Dataset entries
= = = =
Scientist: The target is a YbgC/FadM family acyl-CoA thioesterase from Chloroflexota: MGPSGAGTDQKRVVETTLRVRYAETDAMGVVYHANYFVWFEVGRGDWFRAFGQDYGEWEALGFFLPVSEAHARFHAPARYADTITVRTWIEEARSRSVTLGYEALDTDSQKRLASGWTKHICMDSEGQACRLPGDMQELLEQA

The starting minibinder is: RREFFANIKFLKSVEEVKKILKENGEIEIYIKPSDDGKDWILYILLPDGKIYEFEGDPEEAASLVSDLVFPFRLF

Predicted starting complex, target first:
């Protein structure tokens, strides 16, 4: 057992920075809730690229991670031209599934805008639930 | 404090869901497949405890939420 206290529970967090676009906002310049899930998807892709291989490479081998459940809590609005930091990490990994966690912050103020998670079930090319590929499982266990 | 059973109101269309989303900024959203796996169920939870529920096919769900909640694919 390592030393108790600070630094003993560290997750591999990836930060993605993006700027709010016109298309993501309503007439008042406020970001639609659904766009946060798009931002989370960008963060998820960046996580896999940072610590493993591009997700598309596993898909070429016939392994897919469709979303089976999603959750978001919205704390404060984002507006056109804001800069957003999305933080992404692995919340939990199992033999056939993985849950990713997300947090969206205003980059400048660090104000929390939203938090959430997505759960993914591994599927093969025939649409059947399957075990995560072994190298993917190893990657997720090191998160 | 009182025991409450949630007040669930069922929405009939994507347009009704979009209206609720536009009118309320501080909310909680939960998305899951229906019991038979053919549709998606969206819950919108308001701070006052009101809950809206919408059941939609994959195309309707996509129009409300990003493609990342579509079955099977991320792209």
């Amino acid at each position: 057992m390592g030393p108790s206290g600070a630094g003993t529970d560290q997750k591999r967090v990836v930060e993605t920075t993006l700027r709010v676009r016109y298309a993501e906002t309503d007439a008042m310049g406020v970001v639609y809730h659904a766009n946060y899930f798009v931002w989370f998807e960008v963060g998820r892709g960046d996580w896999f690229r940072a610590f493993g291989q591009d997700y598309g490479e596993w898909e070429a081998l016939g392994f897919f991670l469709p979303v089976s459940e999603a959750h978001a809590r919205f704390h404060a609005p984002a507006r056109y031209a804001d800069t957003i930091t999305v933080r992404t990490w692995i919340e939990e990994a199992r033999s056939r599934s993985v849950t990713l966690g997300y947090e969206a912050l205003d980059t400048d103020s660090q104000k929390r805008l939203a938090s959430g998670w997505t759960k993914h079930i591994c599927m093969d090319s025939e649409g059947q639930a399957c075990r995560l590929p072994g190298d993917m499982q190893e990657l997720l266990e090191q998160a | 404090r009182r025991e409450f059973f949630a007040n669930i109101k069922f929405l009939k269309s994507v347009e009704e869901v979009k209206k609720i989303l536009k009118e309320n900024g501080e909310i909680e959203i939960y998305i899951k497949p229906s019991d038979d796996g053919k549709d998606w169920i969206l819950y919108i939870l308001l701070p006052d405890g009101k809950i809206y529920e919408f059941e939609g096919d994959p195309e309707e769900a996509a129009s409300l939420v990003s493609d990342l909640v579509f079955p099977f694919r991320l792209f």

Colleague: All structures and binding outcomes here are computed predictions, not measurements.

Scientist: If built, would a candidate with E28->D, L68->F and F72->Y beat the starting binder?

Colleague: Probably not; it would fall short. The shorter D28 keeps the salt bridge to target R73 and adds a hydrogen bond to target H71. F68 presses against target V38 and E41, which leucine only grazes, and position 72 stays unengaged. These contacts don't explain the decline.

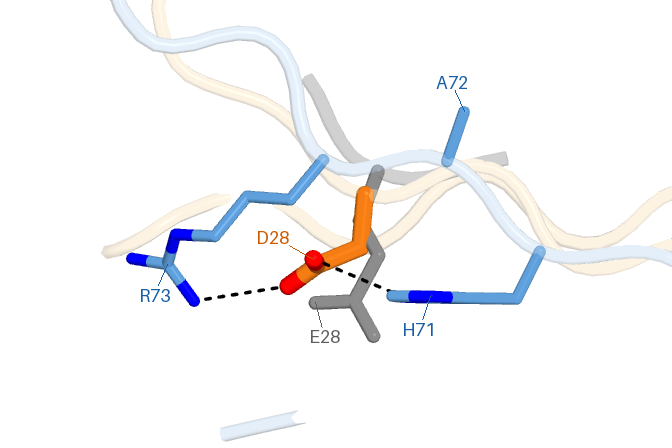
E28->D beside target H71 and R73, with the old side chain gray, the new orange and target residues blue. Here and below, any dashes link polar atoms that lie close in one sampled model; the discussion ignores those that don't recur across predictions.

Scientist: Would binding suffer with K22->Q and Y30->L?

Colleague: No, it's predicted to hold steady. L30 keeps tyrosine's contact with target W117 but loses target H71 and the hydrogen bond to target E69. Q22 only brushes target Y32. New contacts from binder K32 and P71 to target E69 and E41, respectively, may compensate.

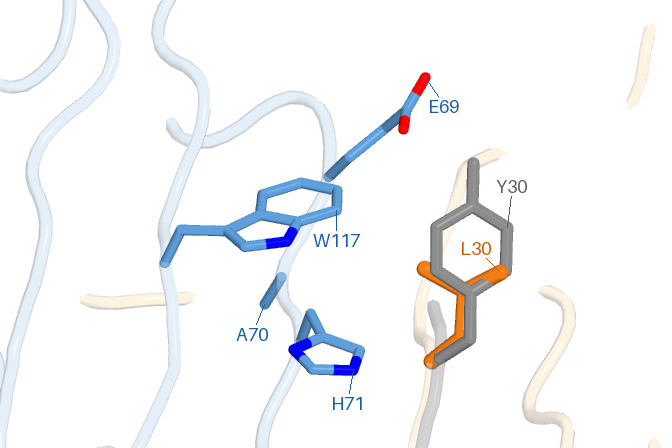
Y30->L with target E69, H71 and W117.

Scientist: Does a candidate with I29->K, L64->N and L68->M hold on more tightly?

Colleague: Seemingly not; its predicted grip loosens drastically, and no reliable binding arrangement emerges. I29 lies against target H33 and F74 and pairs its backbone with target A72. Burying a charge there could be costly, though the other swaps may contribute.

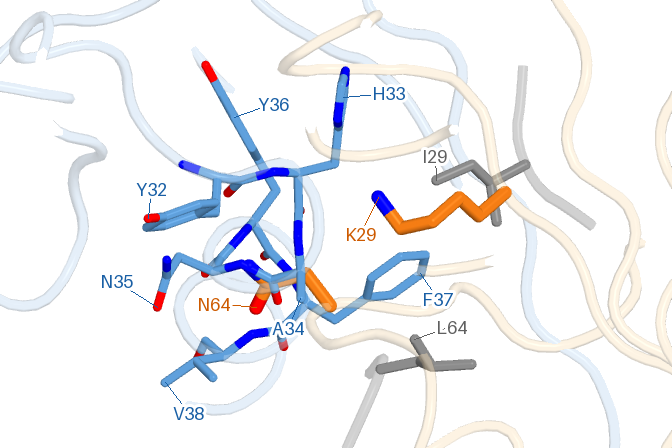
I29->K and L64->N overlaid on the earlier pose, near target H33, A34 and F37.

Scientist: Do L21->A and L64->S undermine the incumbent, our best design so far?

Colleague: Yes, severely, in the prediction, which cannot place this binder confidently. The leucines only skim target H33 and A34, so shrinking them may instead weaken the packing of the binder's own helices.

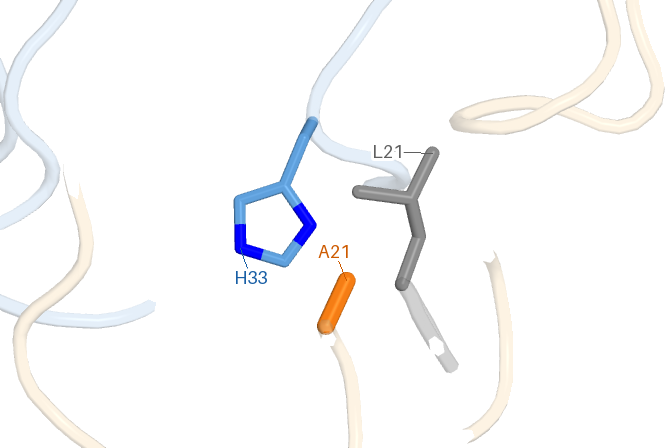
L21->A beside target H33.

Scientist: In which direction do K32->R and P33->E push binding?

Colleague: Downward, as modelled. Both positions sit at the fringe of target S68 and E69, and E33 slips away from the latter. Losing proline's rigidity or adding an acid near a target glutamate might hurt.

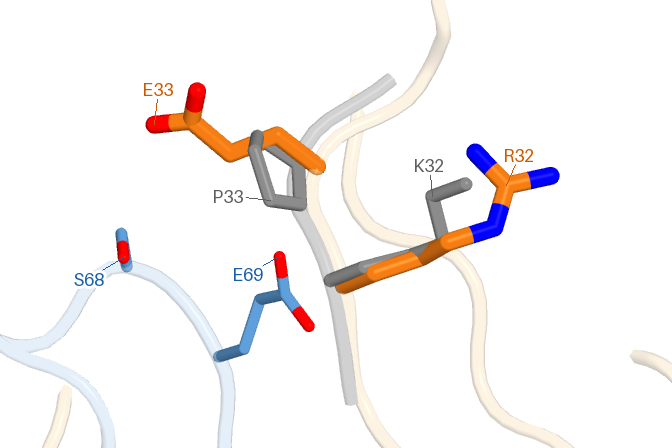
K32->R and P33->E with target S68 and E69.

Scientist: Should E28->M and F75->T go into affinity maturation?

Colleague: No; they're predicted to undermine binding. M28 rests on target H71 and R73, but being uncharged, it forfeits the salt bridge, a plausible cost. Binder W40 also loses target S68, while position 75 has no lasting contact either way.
= = = =
Exercise aim
Say, as a number only, how many lines of the data contain "contacts".

Answer for the task
2